TASK INSTRUCTIONS:
Check every line in the listing below for "What". Copy the ones where it occurs.

DATA:
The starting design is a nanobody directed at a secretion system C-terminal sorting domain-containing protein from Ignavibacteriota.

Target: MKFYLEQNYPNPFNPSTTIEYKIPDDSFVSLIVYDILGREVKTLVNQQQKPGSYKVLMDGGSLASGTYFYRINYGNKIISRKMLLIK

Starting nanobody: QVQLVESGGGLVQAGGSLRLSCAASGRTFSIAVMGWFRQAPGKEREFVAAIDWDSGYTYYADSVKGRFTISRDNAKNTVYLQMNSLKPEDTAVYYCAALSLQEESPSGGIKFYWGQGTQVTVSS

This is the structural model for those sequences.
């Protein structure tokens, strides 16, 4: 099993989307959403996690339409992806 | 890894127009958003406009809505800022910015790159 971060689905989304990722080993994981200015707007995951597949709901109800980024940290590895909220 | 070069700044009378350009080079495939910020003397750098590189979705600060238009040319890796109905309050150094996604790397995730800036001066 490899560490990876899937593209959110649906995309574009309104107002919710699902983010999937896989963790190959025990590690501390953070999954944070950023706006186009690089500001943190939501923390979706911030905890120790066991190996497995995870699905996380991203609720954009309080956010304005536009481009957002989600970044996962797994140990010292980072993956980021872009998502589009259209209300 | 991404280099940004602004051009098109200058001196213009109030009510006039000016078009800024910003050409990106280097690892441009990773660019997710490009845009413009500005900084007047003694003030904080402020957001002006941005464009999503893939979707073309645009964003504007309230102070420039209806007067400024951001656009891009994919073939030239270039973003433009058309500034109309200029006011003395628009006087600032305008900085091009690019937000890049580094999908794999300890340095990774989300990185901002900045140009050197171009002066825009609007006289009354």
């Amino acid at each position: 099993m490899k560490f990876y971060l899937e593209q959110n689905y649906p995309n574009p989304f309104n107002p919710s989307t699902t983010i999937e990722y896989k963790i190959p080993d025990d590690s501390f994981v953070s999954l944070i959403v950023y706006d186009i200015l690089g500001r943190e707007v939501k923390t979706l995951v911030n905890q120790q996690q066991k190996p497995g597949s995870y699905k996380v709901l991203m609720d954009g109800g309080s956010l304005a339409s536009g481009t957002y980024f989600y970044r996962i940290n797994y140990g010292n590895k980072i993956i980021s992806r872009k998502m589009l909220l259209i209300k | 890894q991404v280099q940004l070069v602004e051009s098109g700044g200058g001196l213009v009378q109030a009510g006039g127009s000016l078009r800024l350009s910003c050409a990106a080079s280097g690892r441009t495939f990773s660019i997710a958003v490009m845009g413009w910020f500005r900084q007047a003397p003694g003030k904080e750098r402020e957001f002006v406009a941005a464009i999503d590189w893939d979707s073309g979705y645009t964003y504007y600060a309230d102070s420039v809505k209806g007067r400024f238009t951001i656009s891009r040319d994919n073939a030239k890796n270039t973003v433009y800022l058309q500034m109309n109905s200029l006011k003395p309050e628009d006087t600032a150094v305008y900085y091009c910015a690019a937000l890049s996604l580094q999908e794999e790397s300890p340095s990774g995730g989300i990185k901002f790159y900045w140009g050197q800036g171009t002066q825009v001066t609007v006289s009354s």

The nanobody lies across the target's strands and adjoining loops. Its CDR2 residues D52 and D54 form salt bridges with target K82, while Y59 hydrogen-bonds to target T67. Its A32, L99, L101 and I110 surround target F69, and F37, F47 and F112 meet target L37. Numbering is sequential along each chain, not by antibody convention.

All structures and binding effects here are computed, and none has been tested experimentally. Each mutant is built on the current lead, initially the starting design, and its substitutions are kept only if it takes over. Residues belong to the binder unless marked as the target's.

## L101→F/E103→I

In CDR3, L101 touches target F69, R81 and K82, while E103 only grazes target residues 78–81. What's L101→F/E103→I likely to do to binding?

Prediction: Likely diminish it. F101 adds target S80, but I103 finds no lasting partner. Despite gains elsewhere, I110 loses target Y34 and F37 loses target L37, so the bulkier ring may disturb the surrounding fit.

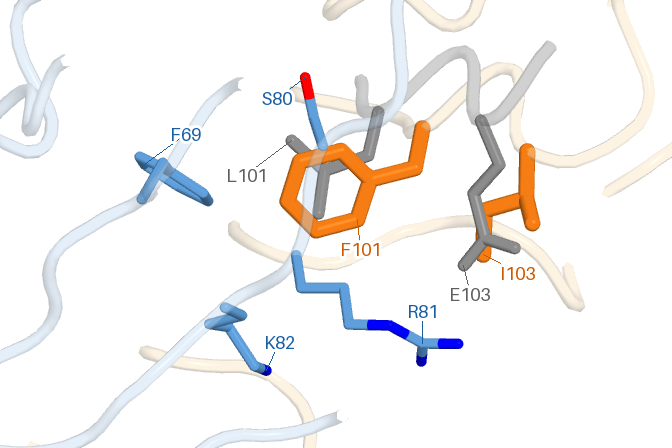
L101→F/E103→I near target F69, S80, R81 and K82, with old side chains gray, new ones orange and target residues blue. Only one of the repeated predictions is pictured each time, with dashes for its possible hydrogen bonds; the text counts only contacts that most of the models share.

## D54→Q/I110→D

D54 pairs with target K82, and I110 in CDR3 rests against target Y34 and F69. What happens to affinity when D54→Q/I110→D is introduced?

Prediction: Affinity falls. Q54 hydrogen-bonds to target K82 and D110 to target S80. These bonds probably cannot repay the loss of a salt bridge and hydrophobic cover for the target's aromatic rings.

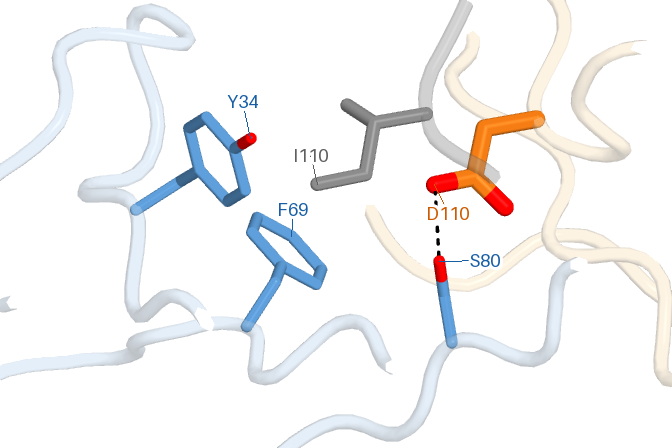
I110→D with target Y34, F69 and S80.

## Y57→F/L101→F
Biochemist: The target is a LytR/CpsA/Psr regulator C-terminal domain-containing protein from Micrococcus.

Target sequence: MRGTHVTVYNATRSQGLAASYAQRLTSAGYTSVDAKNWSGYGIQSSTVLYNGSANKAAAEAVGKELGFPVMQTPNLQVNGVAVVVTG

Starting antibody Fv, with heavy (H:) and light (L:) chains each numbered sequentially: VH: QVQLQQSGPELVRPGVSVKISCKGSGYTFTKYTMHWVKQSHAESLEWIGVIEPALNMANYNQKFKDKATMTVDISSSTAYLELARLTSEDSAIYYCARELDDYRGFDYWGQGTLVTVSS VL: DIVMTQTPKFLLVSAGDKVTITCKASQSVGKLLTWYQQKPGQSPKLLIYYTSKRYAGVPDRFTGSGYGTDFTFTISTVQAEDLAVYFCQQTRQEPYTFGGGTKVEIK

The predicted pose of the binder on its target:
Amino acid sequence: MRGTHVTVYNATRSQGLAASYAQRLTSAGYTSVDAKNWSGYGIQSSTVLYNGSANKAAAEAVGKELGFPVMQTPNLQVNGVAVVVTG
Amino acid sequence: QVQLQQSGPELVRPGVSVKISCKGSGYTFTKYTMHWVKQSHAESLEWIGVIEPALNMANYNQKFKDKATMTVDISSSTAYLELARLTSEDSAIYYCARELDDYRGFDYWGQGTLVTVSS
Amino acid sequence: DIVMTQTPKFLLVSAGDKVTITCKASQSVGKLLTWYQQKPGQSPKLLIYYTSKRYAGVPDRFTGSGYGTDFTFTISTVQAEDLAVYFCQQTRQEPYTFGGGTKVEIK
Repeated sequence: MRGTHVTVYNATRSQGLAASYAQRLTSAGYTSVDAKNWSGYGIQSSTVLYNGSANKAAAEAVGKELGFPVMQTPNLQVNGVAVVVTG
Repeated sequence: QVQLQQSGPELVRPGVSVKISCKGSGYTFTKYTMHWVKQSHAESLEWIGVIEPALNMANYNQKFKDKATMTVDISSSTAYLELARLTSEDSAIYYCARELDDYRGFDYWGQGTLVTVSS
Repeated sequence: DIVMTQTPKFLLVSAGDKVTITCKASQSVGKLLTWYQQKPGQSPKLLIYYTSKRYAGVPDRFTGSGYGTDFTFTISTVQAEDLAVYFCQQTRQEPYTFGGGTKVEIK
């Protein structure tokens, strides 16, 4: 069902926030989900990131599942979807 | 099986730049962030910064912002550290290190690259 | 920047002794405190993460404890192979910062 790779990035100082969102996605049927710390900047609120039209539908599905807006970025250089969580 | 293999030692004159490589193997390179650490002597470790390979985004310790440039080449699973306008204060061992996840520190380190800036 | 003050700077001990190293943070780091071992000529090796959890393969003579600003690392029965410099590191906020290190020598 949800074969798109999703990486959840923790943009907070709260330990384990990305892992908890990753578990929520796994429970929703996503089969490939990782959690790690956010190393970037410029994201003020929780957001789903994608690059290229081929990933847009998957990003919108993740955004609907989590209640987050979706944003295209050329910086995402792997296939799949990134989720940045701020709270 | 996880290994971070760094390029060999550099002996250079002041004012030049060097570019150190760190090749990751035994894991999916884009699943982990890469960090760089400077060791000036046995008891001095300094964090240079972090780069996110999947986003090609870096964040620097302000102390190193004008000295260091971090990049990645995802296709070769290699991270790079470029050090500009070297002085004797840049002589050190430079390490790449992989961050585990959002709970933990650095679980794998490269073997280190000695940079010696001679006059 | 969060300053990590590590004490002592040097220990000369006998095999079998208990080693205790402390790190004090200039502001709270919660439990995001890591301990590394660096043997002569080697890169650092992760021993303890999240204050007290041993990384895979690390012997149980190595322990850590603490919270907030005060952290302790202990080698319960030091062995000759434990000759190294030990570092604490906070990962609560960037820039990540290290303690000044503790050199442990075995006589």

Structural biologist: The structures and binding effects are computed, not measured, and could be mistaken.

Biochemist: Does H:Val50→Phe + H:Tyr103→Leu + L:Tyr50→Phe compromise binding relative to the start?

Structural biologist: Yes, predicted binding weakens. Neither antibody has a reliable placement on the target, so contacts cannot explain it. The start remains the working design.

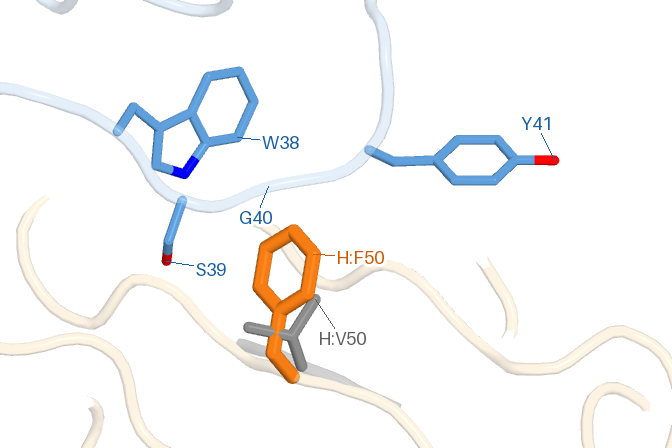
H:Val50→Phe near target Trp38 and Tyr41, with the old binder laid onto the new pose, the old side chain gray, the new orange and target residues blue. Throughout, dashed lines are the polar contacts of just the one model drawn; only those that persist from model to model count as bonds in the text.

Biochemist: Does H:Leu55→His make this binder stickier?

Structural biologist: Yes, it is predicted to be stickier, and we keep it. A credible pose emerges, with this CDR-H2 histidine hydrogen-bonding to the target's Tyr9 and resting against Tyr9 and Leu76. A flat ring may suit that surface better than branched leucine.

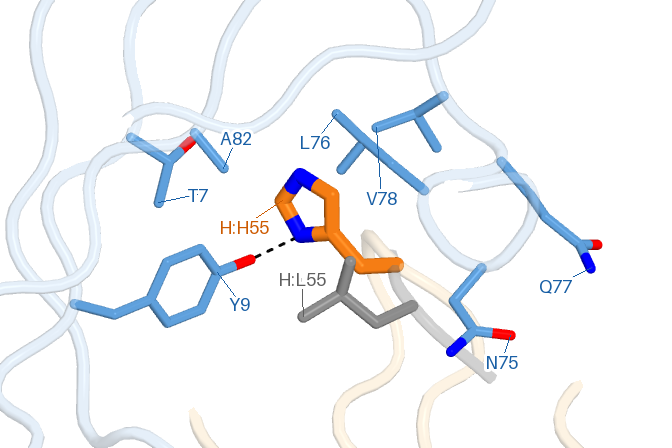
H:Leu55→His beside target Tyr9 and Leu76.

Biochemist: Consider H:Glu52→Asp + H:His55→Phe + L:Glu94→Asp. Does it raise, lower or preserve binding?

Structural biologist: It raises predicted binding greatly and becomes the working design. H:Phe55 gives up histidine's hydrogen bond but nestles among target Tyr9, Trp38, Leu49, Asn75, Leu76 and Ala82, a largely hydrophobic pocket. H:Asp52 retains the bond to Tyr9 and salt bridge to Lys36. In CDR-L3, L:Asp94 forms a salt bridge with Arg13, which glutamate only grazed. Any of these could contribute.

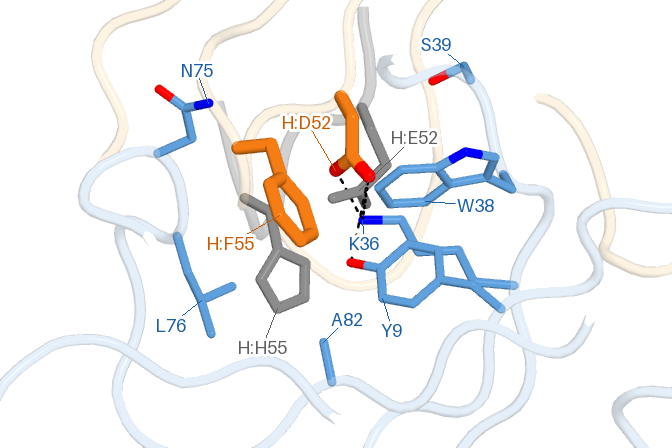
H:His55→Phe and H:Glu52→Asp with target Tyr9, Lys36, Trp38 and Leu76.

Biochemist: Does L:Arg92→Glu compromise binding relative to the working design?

SOLUTION TO THE EXERCISE:
In CDR3, L101 touches target F69, R81 and K82, while E103 only grazes target residues 78–81. What's L101→F/E103→I likely to do to binding?
D54 pairs with target K82, and I110 in CDR3 rests against target Y34 and F69. What happens to affinity when D54→Q/I110→D is introduced?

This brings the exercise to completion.